- _TASK INSTRUCTIONS_: Report every line below that holds the word "forms".

[Data excerpts]
◇ ◇ ◇

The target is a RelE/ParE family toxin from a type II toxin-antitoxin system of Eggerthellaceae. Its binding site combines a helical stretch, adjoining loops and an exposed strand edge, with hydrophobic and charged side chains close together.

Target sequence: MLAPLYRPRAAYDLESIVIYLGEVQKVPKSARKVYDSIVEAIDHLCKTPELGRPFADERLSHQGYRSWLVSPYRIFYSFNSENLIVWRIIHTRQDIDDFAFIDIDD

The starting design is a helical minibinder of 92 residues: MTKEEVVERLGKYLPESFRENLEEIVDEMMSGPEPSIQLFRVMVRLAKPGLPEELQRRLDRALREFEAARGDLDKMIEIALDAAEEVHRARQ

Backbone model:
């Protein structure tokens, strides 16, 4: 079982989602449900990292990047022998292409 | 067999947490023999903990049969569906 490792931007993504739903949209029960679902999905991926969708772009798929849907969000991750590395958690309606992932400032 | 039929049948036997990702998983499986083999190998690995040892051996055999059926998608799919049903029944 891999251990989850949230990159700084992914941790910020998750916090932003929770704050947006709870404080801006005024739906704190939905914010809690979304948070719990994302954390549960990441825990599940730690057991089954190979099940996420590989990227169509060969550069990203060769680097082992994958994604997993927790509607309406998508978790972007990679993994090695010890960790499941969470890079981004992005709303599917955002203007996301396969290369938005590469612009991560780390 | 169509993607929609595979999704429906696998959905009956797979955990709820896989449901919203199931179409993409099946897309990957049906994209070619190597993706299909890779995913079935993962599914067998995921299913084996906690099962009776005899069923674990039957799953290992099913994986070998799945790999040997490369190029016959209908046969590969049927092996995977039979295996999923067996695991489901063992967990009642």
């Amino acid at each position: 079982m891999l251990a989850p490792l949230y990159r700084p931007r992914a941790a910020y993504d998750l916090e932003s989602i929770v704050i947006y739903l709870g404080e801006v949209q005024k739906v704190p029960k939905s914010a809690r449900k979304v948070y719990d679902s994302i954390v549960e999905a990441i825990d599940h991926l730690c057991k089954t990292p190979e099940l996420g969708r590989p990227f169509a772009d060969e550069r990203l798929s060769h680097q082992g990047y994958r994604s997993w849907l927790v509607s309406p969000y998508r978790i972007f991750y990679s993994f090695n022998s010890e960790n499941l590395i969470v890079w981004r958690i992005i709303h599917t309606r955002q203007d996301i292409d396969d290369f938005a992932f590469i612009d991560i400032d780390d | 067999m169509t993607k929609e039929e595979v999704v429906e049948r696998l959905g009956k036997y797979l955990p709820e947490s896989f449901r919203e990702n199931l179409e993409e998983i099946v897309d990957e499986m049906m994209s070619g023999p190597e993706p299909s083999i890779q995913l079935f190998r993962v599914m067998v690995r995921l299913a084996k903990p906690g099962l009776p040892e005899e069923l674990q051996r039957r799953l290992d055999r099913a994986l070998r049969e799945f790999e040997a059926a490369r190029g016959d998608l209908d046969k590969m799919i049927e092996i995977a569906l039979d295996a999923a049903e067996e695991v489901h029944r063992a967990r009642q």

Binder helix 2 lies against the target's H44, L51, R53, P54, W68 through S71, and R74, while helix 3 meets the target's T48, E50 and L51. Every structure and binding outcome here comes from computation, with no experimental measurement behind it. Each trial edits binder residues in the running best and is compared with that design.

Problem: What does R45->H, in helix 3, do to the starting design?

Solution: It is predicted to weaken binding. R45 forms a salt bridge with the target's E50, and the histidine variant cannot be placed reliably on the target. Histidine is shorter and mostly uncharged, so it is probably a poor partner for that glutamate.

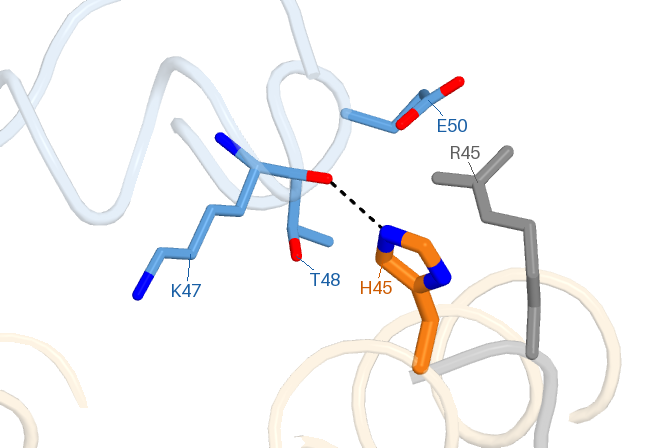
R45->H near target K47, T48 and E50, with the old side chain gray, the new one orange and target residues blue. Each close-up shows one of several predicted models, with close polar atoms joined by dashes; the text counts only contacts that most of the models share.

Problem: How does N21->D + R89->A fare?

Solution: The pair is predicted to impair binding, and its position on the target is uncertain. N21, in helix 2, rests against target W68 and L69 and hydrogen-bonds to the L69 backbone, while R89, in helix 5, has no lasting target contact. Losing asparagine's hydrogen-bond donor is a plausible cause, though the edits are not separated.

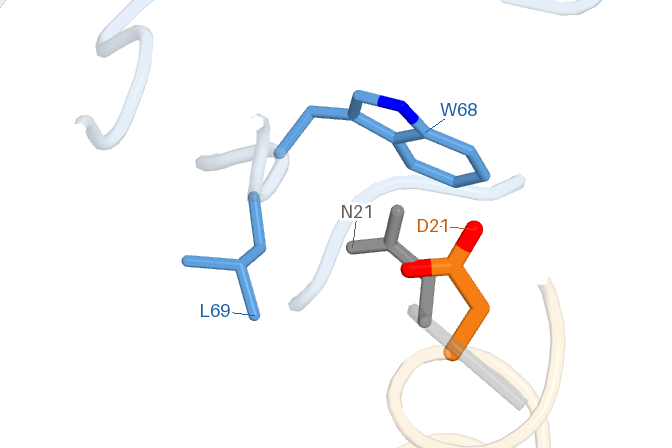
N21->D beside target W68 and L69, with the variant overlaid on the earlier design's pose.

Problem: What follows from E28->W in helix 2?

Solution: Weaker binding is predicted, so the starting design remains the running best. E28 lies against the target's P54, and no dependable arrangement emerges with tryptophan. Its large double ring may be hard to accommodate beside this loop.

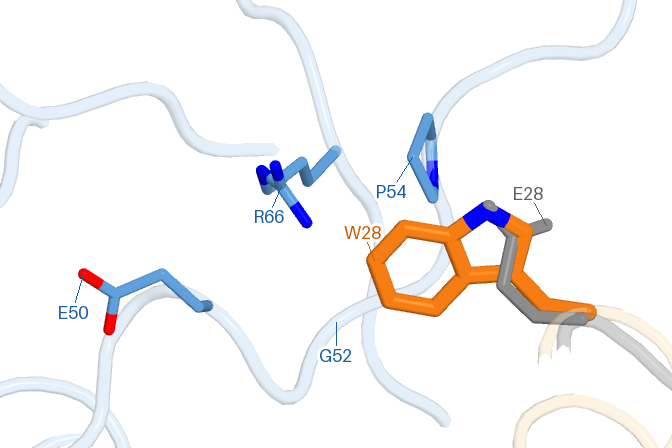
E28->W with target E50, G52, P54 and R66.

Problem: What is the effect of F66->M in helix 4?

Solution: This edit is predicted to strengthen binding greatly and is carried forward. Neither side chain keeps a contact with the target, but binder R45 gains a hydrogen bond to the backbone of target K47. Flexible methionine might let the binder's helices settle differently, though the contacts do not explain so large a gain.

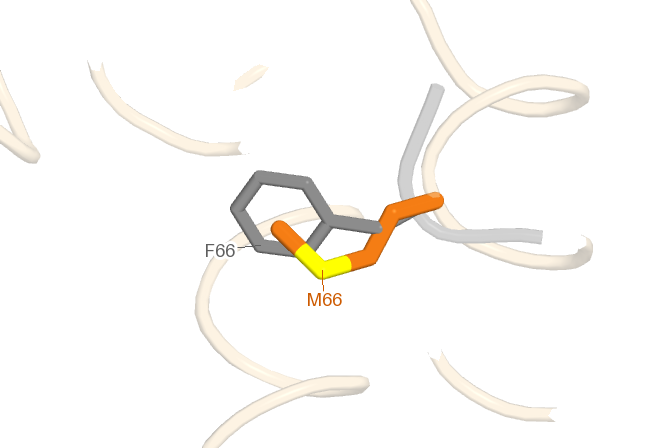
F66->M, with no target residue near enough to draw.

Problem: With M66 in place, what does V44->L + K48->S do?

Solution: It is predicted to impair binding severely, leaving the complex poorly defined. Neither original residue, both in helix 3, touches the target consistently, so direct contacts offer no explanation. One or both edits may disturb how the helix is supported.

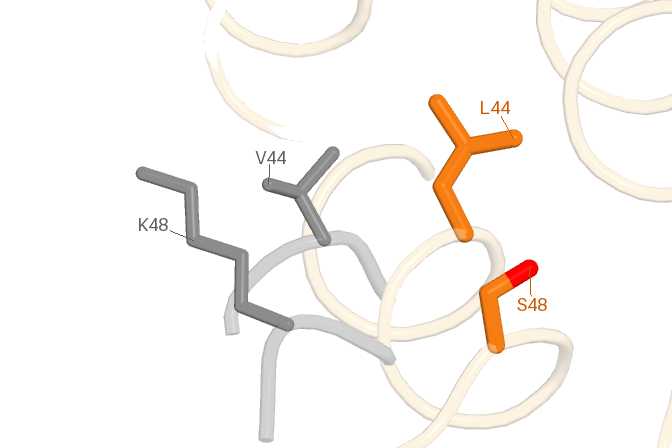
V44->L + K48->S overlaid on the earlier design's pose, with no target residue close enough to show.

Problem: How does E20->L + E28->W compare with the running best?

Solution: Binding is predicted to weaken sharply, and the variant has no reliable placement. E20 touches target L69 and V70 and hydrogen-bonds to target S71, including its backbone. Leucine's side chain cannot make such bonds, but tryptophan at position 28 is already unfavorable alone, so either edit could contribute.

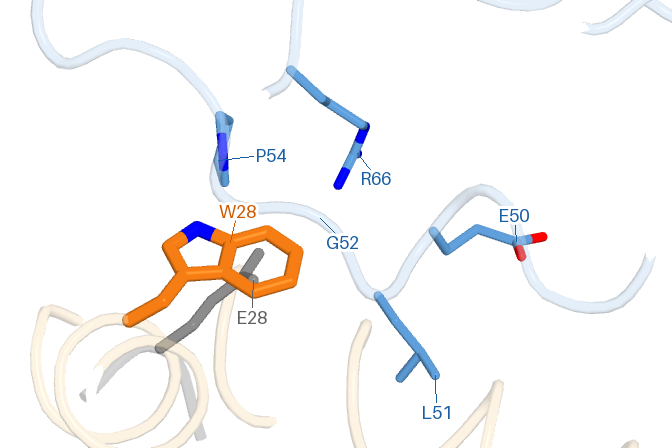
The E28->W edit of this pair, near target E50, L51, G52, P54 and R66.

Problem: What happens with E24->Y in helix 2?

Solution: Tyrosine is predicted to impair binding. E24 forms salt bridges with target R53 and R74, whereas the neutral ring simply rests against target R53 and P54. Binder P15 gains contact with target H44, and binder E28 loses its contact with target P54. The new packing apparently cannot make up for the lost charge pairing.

◇ ◇ ◇

- _ANSWER TO THIS PROBLEM_:
Solution: It is predicted to weaken binding. R45 forms a salt bridge with the target's E50, and the histidine variant cannot be placed reliably on the target. Histidine is shorter and mostly uncharged, so it is probably a poor partner for that glutamate.
Solution: Tyrosine is predicted to impair binding. E24 forms salt bridges with target R53 and R74, whereas the neutral ring simply rests against target R53 and P54. Binder P15 gains contact with target H44, and binder E28 loses its contact with target P54. The new packing apparently cannot make up for the lost charge pairing.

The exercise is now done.